Dans les supermarchés, les marques des distributeurs pullulent mais le nombre de références baisse

Les marque de distributeurs se vendent mieux que jamais depuis le retour de l'inflation alimentaire au printemps. Les consommateurs les plébiscitent pour leur prix, en moyenne 30% moins cher, y compris sur le moyen et le haut de gamme. Les distributeurs poussent ces produits, dont ils contrôlent mieux le prix et les marges, quitte à évincer les grandes marques et à réduire le choix dans les rayons.
Les marques de distributeur (MDD) sont appelées à croître dans les prochaines années et risquent d'évincer certaines grandes marques.
Les marques de distributeur (MDD) sont appelées à croître dans les prochaines années et risquent d'évincer certaines grandes marques. (Crédits : Reuters)
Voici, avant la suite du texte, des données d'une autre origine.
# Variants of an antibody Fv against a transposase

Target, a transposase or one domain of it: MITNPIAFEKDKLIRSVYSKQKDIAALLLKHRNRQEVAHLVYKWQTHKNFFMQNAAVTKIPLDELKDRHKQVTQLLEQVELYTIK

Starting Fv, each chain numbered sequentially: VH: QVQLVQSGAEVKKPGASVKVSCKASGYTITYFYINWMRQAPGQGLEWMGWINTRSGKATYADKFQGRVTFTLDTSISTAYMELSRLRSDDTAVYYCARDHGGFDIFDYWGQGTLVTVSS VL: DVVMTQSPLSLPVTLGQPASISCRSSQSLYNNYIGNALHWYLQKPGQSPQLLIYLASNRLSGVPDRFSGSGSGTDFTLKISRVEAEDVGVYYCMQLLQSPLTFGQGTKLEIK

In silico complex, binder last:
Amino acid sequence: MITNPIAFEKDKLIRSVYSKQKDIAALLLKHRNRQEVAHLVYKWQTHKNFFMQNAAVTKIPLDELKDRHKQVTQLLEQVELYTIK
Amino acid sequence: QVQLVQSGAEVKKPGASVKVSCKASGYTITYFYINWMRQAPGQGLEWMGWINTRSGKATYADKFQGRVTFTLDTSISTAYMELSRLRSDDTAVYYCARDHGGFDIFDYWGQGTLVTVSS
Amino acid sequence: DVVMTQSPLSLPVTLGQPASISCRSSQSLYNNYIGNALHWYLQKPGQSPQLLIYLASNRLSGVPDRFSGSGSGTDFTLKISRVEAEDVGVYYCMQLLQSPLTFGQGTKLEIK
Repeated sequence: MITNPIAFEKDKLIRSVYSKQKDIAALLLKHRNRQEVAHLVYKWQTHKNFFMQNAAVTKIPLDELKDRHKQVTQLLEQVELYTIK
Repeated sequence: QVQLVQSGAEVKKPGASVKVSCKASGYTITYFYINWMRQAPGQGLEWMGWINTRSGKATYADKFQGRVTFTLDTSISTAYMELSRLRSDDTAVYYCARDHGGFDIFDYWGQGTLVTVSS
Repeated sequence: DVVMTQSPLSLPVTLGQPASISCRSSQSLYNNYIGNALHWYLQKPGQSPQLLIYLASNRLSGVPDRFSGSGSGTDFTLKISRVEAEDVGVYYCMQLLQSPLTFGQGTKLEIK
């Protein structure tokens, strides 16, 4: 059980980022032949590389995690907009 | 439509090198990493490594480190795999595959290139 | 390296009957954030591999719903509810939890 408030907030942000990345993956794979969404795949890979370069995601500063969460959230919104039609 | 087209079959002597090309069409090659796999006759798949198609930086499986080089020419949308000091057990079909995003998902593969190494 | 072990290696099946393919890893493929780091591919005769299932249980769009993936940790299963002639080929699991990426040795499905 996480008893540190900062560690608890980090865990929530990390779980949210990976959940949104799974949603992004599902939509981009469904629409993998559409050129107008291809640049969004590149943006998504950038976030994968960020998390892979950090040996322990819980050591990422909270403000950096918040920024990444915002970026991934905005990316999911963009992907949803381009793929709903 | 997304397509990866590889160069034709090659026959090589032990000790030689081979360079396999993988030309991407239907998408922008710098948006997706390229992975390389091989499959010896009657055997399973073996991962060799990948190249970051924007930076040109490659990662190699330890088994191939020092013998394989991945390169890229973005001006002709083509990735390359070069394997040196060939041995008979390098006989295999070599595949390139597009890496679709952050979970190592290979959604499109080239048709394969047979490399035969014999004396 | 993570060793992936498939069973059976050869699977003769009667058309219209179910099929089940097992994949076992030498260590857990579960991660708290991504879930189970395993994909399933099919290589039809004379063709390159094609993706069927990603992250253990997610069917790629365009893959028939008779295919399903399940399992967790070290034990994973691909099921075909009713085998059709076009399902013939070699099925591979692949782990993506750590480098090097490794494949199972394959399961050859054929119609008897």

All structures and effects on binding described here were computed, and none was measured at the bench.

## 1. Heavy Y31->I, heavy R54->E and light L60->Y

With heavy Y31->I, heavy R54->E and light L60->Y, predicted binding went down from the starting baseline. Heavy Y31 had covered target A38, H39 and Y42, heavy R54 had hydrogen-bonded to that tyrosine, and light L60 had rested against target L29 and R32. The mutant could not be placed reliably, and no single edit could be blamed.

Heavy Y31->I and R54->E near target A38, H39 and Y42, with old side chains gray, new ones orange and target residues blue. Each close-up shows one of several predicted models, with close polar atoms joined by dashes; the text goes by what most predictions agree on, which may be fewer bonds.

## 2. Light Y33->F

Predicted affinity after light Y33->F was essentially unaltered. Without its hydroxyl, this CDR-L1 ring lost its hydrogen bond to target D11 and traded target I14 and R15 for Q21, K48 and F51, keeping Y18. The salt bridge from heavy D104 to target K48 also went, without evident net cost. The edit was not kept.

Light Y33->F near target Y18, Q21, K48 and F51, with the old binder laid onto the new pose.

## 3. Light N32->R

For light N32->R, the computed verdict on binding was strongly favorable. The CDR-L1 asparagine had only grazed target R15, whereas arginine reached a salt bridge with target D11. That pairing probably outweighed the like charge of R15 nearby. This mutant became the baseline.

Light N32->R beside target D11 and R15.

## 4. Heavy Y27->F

On pourrait presque les qualifier de « profiteuses de crise ». Les marques de distributeurs (MDD) emplissent les chariots de supermarchés alors que l'inflation pèse sur les aliments (+11% en octobre, selon le panéliste IRI). Ces produits fabriqués et commercialisés par les enseignes de la grande distribution offrent l'avantage de coûter près de 30% moins cher en moyenne que les produits de marques nationales. Leur faible prix s'explique notamment par un emballage plus sobre, parfois sommaire, et des dépenses de marketing inexistantes ou faibles.

L'argument imparable du prix

« Les volumes de vente de produits MDD premiers prix ont gagné +10% en septembre, +7% en octobre par rapport à 2021. Sur cette gamme, il y a un rebond depuis le printemps et le retour de l'inflation. Comme lors des précédents épisodes inflationnistes en 2008, en 2011 ou en 2019 après la loi Egalim, les offres économiques ont la faveur des consommateurs », note Emily Mayer, directrice des études chez le panéliste IRI et spécialiste de la grande distribution qui constate cet engouement « dans tous les types de magasins et sur toutes les familles de produits »
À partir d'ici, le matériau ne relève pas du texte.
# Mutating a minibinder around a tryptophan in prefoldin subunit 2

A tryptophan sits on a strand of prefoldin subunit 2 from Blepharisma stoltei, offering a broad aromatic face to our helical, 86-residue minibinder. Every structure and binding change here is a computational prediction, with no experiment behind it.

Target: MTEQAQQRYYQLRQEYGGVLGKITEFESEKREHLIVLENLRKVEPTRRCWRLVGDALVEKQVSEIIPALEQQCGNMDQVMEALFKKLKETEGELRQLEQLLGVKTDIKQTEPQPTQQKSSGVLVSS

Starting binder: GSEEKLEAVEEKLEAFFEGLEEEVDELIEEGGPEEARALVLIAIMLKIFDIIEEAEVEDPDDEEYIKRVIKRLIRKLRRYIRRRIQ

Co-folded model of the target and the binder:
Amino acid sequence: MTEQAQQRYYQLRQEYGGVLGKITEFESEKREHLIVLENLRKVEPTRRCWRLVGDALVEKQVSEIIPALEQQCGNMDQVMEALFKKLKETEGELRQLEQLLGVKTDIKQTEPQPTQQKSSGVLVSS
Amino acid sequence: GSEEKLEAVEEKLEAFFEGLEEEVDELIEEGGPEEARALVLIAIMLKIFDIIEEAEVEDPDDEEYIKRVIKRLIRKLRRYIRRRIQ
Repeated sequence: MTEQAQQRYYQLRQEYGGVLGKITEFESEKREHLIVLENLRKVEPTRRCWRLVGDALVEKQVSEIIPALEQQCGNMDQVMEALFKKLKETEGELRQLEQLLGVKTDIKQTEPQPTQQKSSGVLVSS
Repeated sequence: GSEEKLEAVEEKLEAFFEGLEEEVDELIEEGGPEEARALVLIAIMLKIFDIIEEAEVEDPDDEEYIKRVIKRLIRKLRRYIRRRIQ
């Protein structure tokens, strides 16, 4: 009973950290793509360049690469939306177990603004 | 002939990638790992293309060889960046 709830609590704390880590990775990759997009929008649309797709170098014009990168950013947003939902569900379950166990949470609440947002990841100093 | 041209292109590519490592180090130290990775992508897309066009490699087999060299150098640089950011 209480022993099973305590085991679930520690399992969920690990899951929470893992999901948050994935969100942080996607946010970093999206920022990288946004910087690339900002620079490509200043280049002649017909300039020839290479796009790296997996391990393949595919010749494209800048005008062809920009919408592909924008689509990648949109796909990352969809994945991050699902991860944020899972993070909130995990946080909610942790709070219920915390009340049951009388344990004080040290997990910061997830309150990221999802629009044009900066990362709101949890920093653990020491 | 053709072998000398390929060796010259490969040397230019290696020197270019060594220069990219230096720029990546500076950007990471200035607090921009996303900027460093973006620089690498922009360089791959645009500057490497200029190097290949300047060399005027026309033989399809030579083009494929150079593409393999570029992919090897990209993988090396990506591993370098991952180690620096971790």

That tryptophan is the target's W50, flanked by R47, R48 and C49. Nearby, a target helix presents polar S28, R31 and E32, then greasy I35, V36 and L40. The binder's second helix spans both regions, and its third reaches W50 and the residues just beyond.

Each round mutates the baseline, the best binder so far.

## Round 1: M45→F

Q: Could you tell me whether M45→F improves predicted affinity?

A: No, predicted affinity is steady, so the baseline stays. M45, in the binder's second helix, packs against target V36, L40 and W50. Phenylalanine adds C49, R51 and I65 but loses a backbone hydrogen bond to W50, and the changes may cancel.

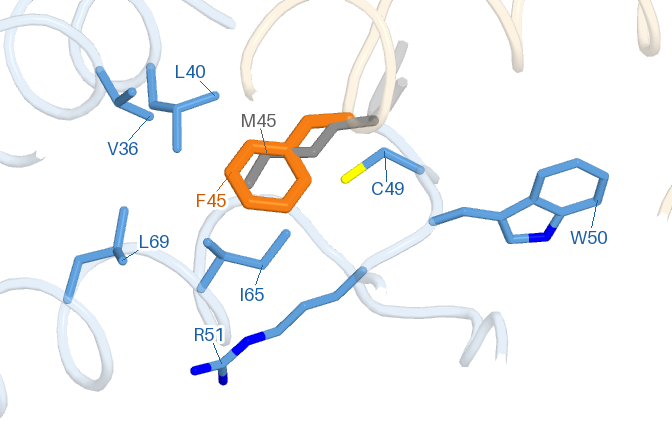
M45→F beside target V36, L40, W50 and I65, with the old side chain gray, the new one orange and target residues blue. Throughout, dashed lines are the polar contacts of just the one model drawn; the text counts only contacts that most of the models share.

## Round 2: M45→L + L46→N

Filles de la crise, nées dans la période de stagflation des années 1970 pour garantir des produits de base accessibles à tous, les MDD décollent quand le ticket de caisse flambe. L'argument du prix parle d'abord aux foyers les plus pauvres, mais plus seulement. A mesure que l'inflation s'installe et se diffuse par un effet de contagion à tous les postes de dépense, de plus en plus de ménages se convertissent aux marques distributeurs.

Des MDD du premier prix jusqu'au « premium »
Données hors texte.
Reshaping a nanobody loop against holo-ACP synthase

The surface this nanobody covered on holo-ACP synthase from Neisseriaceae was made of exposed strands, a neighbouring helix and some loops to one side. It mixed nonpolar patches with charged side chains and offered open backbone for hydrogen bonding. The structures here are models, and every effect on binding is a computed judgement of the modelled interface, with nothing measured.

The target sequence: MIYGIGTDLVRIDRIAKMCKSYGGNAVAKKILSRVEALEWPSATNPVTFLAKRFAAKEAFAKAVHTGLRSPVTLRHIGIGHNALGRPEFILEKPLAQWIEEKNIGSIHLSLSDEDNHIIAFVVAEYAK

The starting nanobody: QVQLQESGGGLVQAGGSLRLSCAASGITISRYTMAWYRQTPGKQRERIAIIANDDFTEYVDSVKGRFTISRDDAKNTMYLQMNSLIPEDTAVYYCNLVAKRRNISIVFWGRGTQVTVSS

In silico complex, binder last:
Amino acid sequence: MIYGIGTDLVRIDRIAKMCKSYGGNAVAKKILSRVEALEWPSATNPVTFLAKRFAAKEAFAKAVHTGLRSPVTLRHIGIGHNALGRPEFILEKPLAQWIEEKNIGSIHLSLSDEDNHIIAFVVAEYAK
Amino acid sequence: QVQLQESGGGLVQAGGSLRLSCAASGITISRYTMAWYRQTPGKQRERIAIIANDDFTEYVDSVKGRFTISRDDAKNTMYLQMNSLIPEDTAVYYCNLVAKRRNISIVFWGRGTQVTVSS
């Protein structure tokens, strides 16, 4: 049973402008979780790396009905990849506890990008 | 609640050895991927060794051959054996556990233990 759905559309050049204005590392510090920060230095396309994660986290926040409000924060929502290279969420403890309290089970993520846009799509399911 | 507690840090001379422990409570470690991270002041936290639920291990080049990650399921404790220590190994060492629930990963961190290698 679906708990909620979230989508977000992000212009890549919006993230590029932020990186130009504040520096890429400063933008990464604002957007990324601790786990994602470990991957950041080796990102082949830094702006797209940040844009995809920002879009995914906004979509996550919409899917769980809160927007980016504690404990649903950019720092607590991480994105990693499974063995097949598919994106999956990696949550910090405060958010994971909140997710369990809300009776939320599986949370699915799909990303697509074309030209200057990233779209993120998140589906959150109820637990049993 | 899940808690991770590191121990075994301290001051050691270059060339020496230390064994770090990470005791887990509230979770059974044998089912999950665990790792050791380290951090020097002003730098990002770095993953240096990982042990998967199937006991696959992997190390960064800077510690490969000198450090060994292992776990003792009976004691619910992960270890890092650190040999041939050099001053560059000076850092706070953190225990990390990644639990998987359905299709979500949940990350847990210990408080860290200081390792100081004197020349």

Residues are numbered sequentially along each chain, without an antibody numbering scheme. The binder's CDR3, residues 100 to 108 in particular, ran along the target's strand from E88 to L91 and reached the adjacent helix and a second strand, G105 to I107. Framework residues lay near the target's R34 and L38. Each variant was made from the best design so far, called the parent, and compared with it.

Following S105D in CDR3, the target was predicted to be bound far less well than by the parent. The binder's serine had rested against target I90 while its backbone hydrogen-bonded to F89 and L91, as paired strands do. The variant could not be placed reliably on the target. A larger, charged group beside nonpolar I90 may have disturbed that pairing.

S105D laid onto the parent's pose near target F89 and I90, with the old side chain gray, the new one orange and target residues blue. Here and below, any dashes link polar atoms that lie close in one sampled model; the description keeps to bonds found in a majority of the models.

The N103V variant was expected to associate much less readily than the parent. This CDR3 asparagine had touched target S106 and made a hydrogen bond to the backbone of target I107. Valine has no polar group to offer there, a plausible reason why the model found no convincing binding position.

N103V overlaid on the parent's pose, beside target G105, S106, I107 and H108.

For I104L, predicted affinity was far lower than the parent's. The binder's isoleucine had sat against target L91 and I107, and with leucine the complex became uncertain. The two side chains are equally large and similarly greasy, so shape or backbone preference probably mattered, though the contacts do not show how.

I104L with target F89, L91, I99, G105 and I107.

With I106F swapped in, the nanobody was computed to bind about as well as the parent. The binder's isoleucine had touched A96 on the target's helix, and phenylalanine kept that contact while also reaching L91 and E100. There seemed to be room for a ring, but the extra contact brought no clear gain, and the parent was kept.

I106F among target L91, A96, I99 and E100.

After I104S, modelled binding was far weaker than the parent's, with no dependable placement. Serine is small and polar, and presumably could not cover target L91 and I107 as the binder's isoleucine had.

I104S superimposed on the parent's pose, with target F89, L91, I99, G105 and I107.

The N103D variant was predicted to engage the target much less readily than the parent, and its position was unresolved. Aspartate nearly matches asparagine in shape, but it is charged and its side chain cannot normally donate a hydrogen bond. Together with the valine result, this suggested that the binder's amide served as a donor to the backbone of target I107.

Les MDD ne se cantonnent d'ailleurs pas au bas de rayon. On parle désormais de MDD « classique », comme Marque Repère sur le milieu de gamme... voire « premium » sur des produits qui reprennent les codes du terroir ou de la gastronomie tels que Reflets de France chez Carrefour ou Monoprix Gourmet.

« Sur ce deuxième segment des MDD qui sont montées en gamme, on retrouve le double argument d'une certaine qualité et du prix. D'une manière générale, les MDD sont beaucoup moins stigmatisées. Des ménages aisés peuvent très bien prendre des pâtes de distributeur au lieu des Barilla », observe le sociologue Vincent Chabault, spécialiste de la consommation.

Pour montrer combien les marques distributeurs se sont démocratisées et sont entrées dans les mœurs des consommateurs, l'universitaire cite l'exemple des magasins durables ou biologiques, plutôt fréquentés par les classes favorisées et urbaines. Comme Naturalia, ces magasins apposent aussi leur nom sur leurs propres produits de distributeur. Si les MDD sont présentes de longue date dans les paniers et les frigos, elles ont connu une stagnation sur la période écoulée.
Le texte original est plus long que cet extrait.